[EXERCISE BRIEF]:
Repeat the entries without change, omitting the pictures.

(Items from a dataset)
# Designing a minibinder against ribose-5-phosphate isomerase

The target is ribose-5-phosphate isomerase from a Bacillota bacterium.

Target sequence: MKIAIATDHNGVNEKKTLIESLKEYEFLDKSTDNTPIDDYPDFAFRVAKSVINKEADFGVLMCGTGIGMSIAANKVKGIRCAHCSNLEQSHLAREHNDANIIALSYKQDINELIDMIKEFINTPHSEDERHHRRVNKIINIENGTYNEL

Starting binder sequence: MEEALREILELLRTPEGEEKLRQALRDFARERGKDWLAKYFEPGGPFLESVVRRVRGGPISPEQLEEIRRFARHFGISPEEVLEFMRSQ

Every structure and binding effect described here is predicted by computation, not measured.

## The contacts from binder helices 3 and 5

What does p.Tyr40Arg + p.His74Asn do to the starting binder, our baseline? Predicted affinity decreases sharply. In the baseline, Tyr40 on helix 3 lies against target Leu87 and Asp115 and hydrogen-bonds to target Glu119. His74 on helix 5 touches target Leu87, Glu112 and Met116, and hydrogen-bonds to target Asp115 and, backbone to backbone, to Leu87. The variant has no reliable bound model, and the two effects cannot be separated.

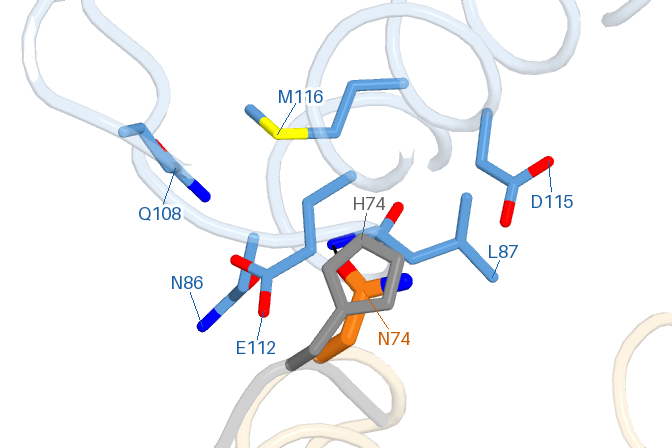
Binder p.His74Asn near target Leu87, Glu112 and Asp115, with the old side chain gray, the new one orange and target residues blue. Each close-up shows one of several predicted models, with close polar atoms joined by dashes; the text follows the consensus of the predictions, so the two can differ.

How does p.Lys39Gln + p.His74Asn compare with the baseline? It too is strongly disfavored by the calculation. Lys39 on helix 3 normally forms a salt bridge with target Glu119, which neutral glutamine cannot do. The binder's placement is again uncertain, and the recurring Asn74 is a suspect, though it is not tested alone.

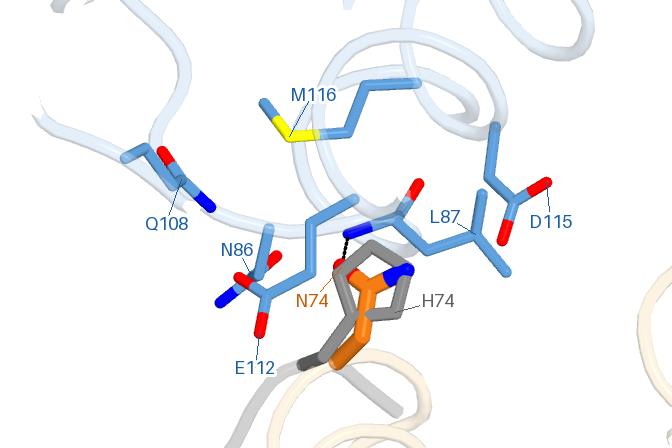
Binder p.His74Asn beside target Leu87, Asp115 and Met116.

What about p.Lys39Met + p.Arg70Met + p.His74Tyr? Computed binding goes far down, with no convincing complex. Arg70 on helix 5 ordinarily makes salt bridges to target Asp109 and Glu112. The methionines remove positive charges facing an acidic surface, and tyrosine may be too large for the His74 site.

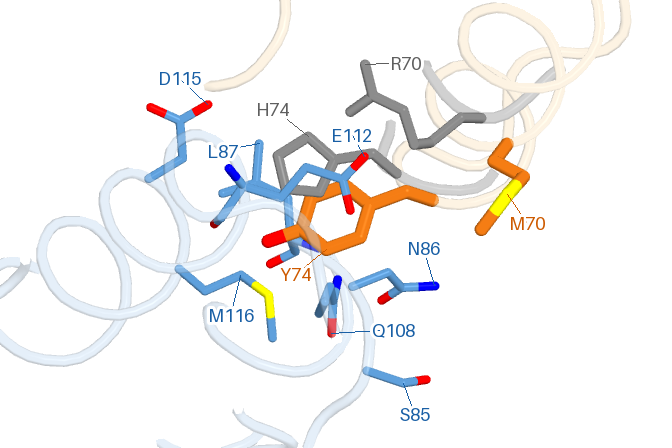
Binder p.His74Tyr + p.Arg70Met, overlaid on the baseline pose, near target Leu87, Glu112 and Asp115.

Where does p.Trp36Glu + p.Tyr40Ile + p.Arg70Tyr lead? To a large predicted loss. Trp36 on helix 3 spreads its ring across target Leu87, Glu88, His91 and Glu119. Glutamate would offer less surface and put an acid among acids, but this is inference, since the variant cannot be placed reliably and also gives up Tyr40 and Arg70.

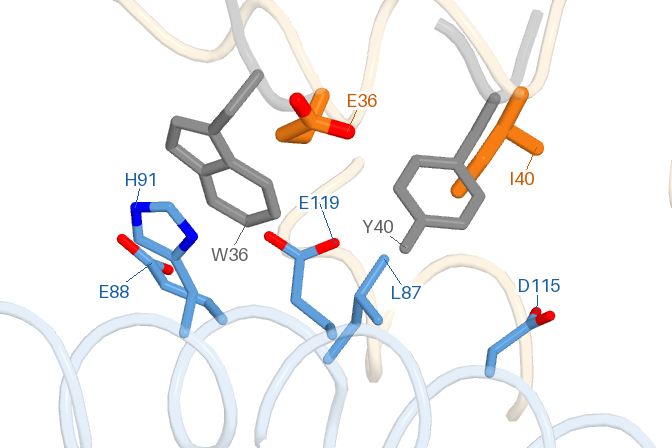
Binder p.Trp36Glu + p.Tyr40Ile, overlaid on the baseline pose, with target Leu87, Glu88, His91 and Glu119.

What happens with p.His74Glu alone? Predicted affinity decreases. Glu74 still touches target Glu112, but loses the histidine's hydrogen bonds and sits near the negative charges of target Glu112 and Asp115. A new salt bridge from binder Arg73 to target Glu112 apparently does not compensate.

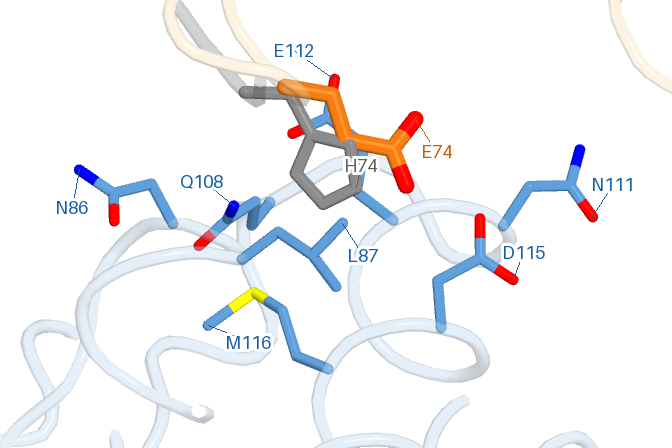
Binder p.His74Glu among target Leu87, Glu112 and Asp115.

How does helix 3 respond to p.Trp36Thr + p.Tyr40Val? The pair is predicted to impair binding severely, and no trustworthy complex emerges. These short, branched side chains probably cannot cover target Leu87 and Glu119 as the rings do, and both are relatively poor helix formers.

[YOUR RESPONSE]:
# Designing a minibinder against ribose-5-phosphate isomerase

The target is ribose-5-phosphate isomerase from a Bacillota bacterium.

Target sequence: MKIAIATDHNGVNEKKTLIESLKEYEFLDKSTDNTPIDDYPDFAFRVAKSVINKEADFGVLMCGTGIGMSIAANKVKGIRCAHCSNLEQSHLAREHNDANIIALSYKQDINELIDMIKEFINTPHSEDERHHRRVNKIINIENGTYNEL

Starting binder sequence: MEEALREILELLRTPEGEEKLRQALRDFARERGKDWLAKYFEPGGPFLESVVRRVRGGPISPEQLEEIRRFARHFGISPEEVLEFMRSQ

Every structure and binding effect described here is predicted by computation, not measured.

## The contacts from binder helices 3 and 5

What does p.Tyr40Arg + p.His74Asn do to the starting binder, our baseline? Predicted affinity decreases sharply. In the baseline, Tyr40 on helix 3 lies against target Leu87 and Asp115 and hydrogen-bonds to target Glu119. His74 on helix 5 touches target Leu87, Glu112 and Met116, and hydrogen-bonds to target Asp115 and, backbone to backbone, to Leu87. The variant has no reliable bound model, and the two effects cannot be separated.

Binder p.His74Asn near target Leu87, Glu112 and Asp115, with the old side chain gray, the new one orange and target residues blue. Each close-up shows one of several predicted models, with close polar atoms joined by dashes; the text follows the consensus of the predictions, so the two can differ.

How does p.Lys39Gln + p.His74Asn compare with the baseline? It too is strongly disfavored by the calculation. Lys39 on helix 3 normally forms a salt bridge with target Glu119, which neutral glutamine cannot do. The binder's placement is again uncertain, and the recurring Asn74 is a suspect, though it is not tested alone.

Binder p.His74Asn beside target Leu87, Asp115 and Met116.

What about p.Lys39Met + p.Arg70Met + p.His74Tyr? Computed binding goes far down, with no convincing complex. Arg70 on helix 5 ordinarily makes salt bridges to target Asp109 and Glu112. The methionines remove positive charges facing an acidic surface, and tyrosine may be too large for the His74 site.

Binder p.His74Tyr + p.Arg70Met, overlaid on the baseline pose, near target Leu87, Glu112 and Asp115.

Where does p.Trp36Glu + p.Tyr40Ile + p.Arg70Tyr lead? To a large predicted loss. Trp36 on helix 3 spreads its ring across target Leu87, Glu88, His91 and Glu119. Glutamate would offer less surface and put an acid among acids, but this is inference, since the variant cannot be placed reliably and also gives up Tyr40 and Arg70.

Binder p.Trp36Glu + p.Tyr40Ile, overlaid on the baseline pose, with target Leu87, Glu88, His91 and Glu119.

What happens with p.His74Glu alone? Predicted affinity decreases. Glu74 still touches target Glu112, but loses the histidine's hydrogen bonds and sits near the negative charges of target Glu112 and Asp115. A new salt bridge from binder Arg73 to target Glu112 apparently does not compensate.

Binder p.His74Glu among target Leu87, Glu112 and Asp115.

How does helix 3 respond to p.Trp36Thr + p.Tyr40Val? The pair is predicted to impair binding severely, and no trustworthy complex emerges. These short, branched side chains probably cannot cover target Leu87 and Glu119 as the rings do, and both are relatively poor helix formers.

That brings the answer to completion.